Last Saturday's 350-yard rushing performance notwithstanding. Against a defense where all 11 players have draftable grades. I would note that it took until about the middle of the 2d quarter before it really started working on Georgia. Running like that takes a commitment to bring about a cumulative effect. I saw somewhere that 22 of our last 25 plays were runs, including a straight handoff on a 3rd and 5. You saw what happened on the play-action pass.
You may be right about ND, but I bet we require them to prove it on the field before we give up and just throw it 40 times. Per their fans, ND prefers to sit in a two-high safety look and control the running game with 6 or 7 people. As good as they are, I just don't see that working long-term against our offense.
The other thing about running the way we like to is that there is no adjustment or scheme to cover the situation where the OL is knocking the DL's peckers in their watchpockets, except for bringing more folks down into the box.

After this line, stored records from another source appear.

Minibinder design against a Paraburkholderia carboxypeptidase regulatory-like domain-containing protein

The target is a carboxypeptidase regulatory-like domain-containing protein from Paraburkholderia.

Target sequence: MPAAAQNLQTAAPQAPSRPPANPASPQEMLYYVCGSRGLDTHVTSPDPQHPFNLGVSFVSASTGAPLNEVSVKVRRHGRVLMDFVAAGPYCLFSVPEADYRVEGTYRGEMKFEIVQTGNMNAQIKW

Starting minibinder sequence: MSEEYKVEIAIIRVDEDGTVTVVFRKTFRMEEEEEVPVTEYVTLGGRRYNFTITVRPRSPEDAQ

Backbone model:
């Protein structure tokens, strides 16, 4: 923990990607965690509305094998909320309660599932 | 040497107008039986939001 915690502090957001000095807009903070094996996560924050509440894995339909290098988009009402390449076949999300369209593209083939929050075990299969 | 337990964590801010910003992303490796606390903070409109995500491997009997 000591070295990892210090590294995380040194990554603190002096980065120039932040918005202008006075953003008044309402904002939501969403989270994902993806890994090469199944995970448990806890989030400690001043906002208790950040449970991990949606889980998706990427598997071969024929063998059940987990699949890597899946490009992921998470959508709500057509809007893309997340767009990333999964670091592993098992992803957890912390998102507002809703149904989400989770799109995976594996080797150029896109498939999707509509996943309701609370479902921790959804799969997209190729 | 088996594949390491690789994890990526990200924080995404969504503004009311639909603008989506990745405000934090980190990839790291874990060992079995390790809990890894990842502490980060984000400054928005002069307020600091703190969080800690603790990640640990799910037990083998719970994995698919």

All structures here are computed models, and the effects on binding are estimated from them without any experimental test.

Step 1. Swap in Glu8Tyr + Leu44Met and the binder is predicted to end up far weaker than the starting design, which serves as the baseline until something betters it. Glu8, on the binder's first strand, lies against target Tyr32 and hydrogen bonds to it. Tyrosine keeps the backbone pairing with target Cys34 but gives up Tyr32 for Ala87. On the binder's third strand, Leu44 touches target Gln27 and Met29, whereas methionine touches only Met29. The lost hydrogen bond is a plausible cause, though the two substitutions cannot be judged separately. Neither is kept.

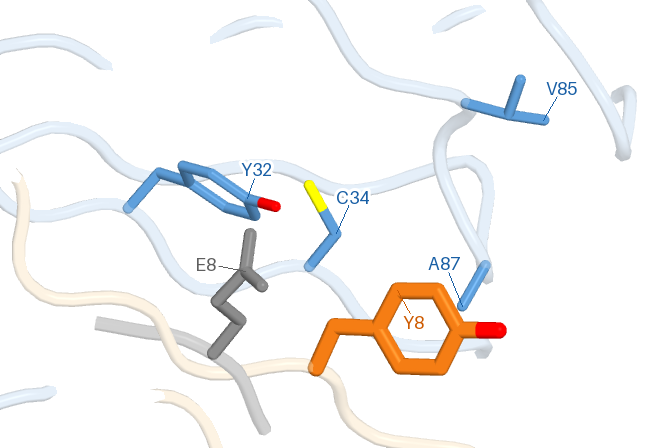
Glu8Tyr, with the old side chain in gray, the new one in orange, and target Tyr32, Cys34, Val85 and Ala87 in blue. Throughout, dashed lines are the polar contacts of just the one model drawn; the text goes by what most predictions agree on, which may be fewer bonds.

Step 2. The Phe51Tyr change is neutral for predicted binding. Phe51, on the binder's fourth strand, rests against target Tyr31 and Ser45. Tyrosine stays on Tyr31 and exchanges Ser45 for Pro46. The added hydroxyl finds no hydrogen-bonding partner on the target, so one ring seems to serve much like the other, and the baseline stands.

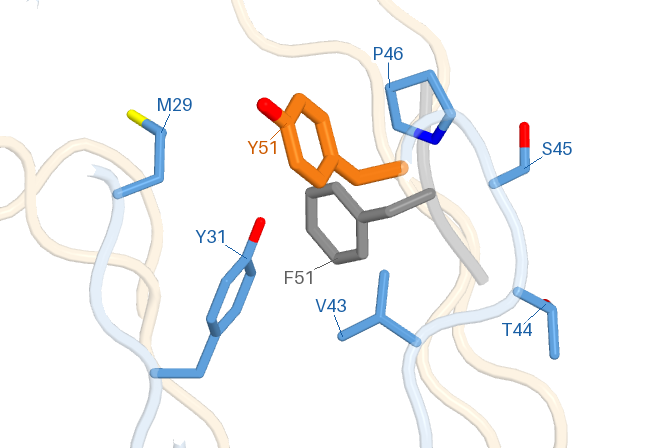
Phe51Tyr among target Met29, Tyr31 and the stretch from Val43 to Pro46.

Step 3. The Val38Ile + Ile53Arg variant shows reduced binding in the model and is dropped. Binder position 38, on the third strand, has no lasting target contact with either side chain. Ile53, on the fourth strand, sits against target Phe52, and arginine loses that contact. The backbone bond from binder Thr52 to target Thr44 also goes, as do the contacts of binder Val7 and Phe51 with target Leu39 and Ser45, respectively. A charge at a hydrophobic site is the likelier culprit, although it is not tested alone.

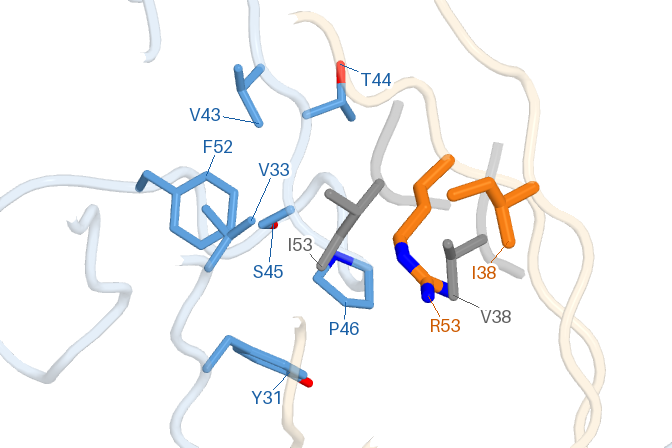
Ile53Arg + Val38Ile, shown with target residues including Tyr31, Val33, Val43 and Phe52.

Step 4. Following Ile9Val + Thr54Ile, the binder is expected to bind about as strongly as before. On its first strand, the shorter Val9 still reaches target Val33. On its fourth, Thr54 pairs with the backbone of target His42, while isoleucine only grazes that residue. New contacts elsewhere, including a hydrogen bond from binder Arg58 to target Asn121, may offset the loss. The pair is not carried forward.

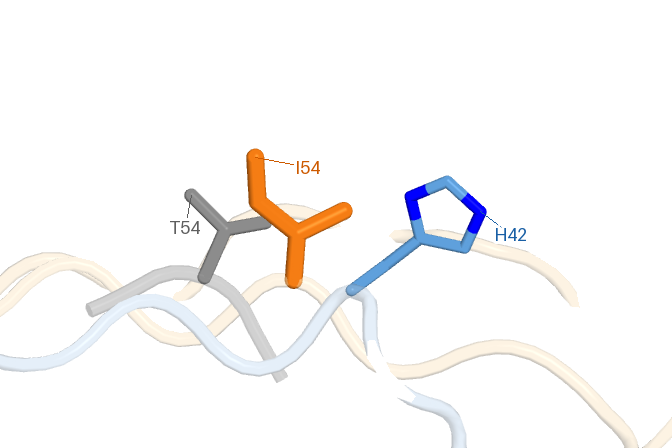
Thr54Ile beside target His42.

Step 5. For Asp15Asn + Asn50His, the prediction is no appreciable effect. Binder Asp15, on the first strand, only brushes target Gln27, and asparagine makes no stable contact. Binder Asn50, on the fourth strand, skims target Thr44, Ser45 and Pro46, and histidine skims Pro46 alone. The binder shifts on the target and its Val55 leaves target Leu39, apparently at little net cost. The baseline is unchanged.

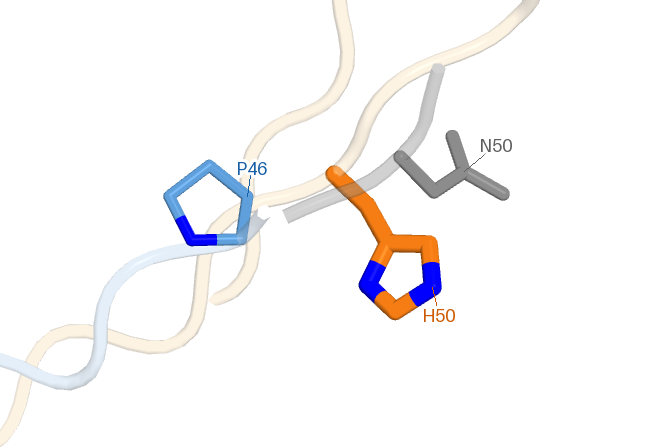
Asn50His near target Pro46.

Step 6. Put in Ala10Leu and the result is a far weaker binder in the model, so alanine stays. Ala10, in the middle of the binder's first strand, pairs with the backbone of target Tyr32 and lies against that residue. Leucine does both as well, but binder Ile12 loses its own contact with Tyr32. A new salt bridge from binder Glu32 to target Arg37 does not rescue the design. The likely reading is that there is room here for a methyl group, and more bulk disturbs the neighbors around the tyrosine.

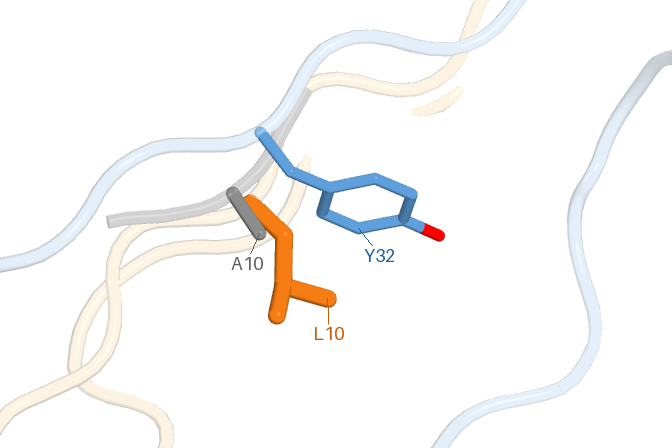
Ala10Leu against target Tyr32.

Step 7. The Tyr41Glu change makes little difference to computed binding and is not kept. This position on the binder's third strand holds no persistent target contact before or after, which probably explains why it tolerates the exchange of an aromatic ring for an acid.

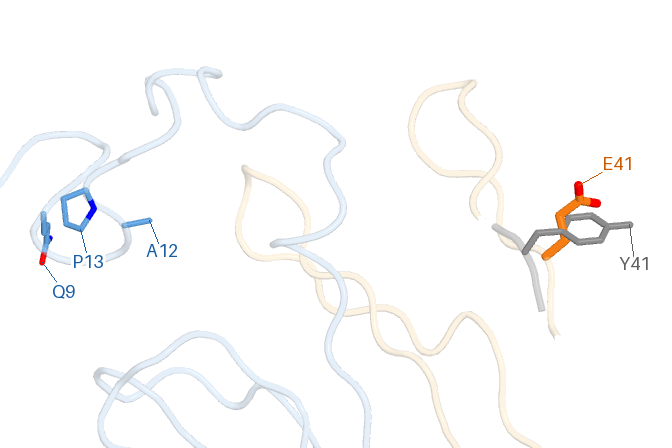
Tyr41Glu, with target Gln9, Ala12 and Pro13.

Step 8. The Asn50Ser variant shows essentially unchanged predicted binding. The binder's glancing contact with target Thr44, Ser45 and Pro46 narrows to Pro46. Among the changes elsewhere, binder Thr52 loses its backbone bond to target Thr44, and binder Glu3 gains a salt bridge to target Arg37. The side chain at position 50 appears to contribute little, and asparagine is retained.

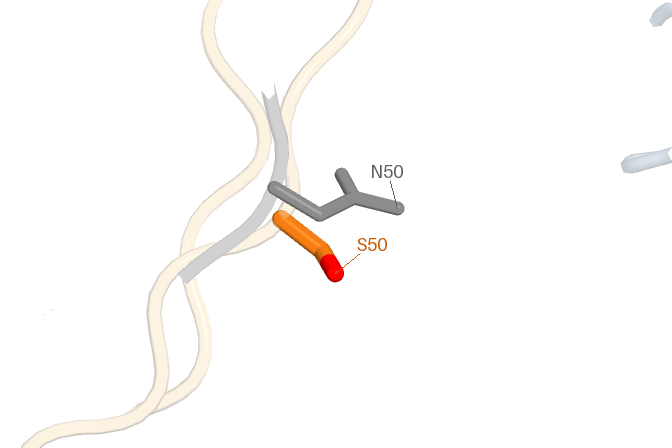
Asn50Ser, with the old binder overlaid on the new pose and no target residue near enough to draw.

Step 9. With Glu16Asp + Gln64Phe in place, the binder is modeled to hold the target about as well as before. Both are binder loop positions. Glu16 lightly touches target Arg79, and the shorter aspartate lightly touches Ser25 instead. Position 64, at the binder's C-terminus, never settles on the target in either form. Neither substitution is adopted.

If we are getting a hat on a hat I like our chances.
Of course, anything is possible, and we are all one injury in the right spot away from being really mediocre. If Jesse Williams had not made it back onto the field Saturday, I am not at all sure that we would have beaten Georgia.
I didn't say throw it 40 times. If y'all pass 40 times, y'all lose. Stanford was more predicated to running the football @ the time they played ND with the size & strength to do it, yet they didn't. Best chance is to throw on 1st down & run plenty of play action.
You may be right. That plan worked pretty good against LSU last year in the BCS game.
I understand the theory of throwing on first down. The problem is that an incompletion leaves you at 2d and 10, and a sack leaves you in worse shape. We are also bad to throw a WR screen that makes 2 yards. I never thought I would say this, but we are really missing Brad Smelley and the matchup problems he was able to create.
I still say we need to commit to the run until they absolutely prove that we can't, with of course some play-action passing mixed in to take some shots down the field. We will see if Saban & Co. agree with me.
basic football : the run sets up the pass, play action means absolutely nothing if you haven't established some sort of running game...National Championships are built around great defensive teams,that could also eat up the clock and punish you with a sound running game...also helps to have a QB that doesn't turn the ball over
The pass sets up the run.
Notre Dame's Manti Te'o wins Lombardi Award
I think I am starting to understand why LSU underachieved for so much of its history.:cool:
This is definitely not how either Alabama or ND are typically set up.
For historical reference, we weren't supposed to be able to score against LSU in January (in Louisiana!) and we did. Texas had some kind of otherworldly run defense in 2009, and we had 2 100-yard rushers. Miami was supposed to shut us down in 1992, and we ran pretty good on them. All the way back to Penn State in 1979 (1978 season) with Matt Millen and Bruce Clark on the DL and allowing less than 60 yards rushing per game, and that came out OK too.
It may turn out differently in January. ND is obviously doing something right. We will
see. ND has a great coaching staff and they will be ready to play, but I would not bet against our staff with this much prep time.
Should be a heck of a game.
Your historical precedent argument only works when the game is static. Comparing today's fast break no huddle offenses to anything more than a few years back is meaningless. 1978?... really, why not keep going past the I, past the wishbone, past the T formation to the single wing which much more resembles what we see today than any other predecessors.
Happy birthday, Johnny Football! You can unwrap your present on Saturday night!
And good luck against the Sooners. That should be one hullabaloo of a game.